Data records
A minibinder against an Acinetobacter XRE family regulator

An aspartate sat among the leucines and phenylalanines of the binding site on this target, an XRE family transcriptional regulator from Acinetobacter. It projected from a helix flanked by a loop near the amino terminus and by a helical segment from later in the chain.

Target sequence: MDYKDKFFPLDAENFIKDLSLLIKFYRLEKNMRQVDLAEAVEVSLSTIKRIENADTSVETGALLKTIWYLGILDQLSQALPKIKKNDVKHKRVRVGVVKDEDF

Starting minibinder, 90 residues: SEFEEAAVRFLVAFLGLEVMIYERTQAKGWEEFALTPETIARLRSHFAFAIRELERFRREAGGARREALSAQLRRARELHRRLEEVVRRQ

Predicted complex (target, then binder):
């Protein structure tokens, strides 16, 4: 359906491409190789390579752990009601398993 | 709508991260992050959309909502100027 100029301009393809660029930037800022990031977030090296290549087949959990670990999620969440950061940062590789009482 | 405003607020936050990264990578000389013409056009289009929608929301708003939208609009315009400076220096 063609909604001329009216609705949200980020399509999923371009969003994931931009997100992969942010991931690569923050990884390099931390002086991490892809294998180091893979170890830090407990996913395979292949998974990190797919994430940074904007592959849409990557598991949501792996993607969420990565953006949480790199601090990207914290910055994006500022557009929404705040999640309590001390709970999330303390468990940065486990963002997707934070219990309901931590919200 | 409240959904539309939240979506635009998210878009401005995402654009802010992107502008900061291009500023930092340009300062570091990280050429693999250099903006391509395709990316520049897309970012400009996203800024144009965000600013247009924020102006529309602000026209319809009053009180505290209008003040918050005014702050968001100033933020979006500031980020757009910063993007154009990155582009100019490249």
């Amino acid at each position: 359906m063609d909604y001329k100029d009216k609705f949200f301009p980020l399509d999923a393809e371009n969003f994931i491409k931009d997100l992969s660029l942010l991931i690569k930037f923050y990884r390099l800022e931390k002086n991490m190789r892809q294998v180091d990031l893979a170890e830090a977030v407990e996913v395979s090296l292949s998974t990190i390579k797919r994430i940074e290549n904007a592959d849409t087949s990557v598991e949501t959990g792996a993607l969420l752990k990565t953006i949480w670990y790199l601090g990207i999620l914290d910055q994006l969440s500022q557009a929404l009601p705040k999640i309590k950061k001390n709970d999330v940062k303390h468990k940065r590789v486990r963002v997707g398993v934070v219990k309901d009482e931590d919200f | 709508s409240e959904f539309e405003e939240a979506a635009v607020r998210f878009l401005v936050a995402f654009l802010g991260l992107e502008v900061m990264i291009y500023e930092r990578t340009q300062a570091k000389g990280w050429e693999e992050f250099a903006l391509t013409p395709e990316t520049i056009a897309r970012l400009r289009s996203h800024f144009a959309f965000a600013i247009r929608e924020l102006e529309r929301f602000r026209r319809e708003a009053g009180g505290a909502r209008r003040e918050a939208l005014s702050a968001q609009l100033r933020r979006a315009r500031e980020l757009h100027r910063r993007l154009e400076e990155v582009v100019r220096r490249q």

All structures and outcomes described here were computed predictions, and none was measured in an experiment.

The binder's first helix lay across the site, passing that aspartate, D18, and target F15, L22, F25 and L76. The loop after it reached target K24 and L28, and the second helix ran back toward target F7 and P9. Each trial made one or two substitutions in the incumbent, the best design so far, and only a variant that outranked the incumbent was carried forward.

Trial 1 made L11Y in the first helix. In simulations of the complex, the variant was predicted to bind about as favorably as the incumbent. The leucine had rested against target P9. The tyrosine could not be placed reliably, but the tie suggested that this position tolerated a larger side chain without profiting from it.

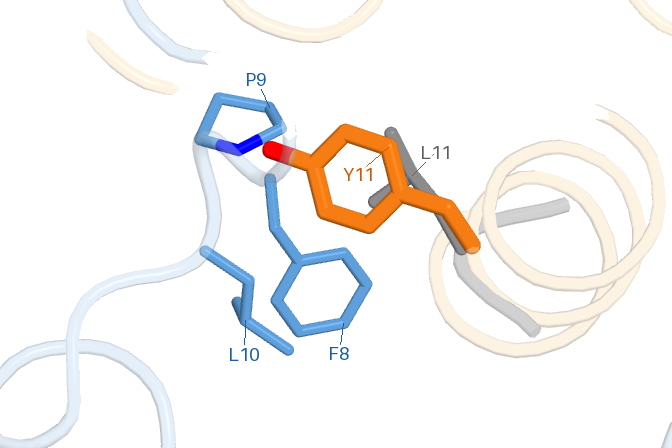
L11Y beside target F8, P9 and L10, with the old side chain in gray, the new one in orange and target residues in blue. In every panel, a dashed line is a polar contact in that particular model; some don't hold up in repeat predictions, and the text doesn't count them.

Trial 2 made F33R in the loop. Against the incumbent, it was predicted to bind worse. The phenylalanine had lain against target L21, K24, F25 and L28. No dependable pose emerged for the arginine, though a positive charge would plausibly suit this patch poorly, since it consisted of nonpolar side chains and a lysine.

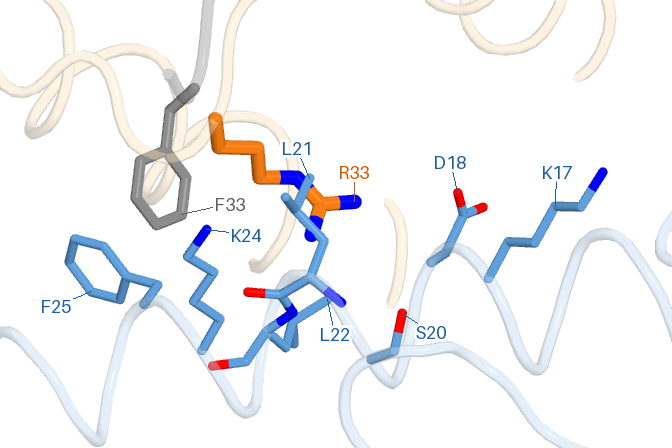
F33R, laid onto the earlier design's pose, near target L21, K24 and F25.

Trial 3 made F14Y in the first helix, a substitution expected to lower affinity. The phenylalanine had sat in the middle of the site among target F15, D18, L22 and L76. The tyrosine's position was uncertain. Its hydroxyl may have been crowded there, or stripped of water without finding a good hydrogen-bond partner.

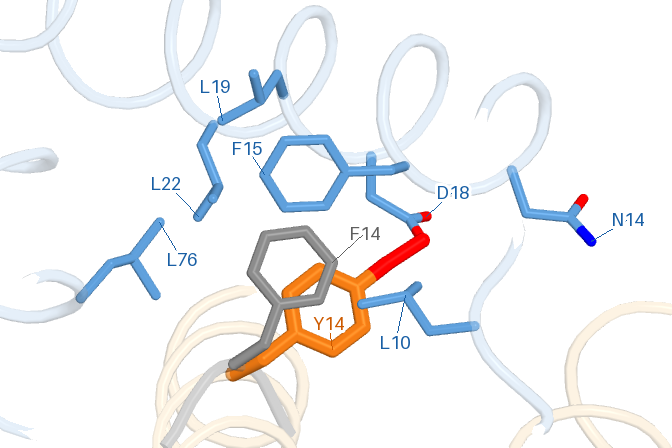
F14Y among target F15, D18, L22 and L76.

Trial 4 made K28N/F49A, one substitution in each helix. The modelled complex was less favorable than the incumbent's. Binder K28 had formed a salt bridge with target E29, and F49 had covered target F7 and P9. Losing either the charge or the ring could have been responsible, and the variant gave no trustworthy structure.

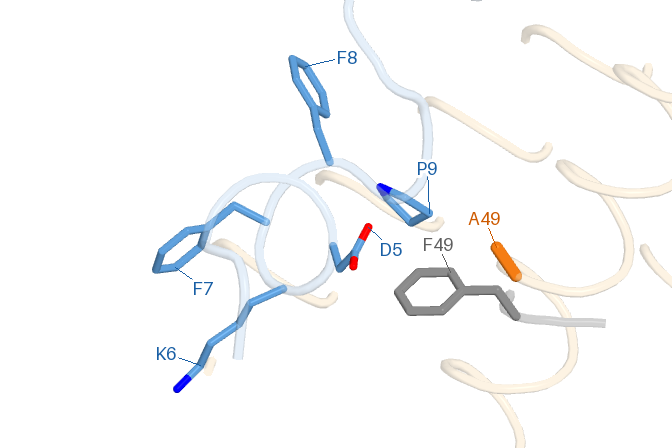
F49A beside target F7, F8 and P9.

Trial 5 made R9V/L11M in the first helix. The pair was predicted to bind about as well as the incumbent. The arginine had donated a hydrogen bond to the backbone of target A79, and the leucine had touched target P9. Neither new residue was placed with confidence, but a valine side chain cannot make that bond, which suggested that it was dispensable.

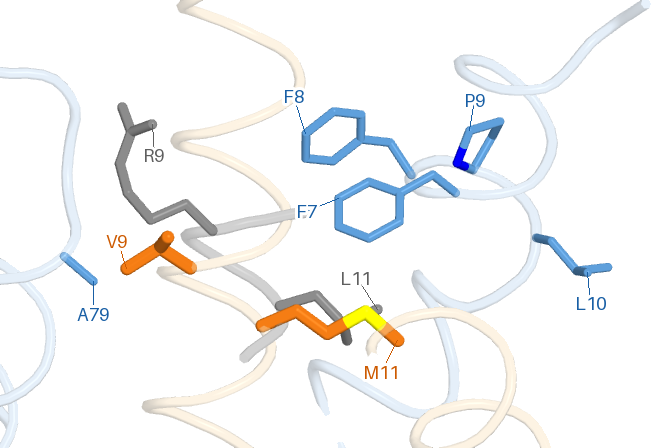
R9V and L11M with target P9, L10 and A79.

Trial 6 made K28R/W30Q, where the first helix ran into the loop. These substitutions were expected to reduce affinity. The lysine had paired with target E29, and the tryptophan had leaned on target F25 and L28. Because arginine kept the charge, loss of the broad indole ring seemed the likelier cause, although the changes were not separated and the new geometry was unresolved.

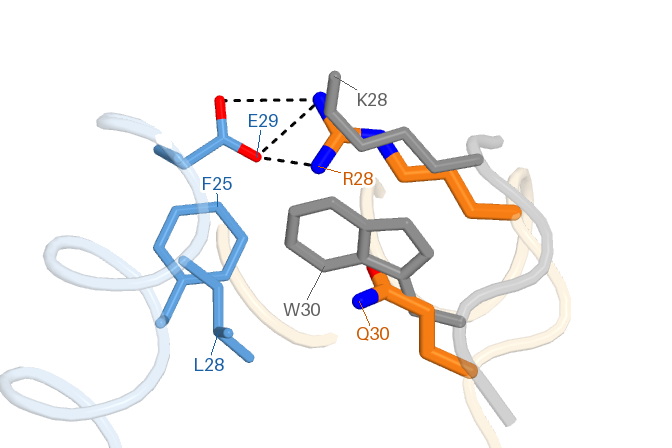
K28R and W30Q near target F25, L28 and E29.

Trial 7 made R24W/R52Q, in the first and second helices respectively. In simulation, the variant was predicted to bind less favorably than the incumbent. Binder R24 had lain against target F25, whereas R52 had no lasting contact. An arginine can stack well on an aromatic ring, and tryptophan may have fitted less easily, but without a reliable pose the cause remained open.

*Task to carry out*. All that should appear in the response is the run of lines from the first line of the entries through the line containing "An aspartate sat", copied exactly.

*Reply*.
A minibinder against an Acinetobacter XRE family regulator

An aspartate sat among the leucines and phenylalanines of the binding site on this target, an XRE family transcriptional regulator from Acinetobacter. It projected from a helix flanked by a loop near the amino terminus and by a helical segment from later in the chain.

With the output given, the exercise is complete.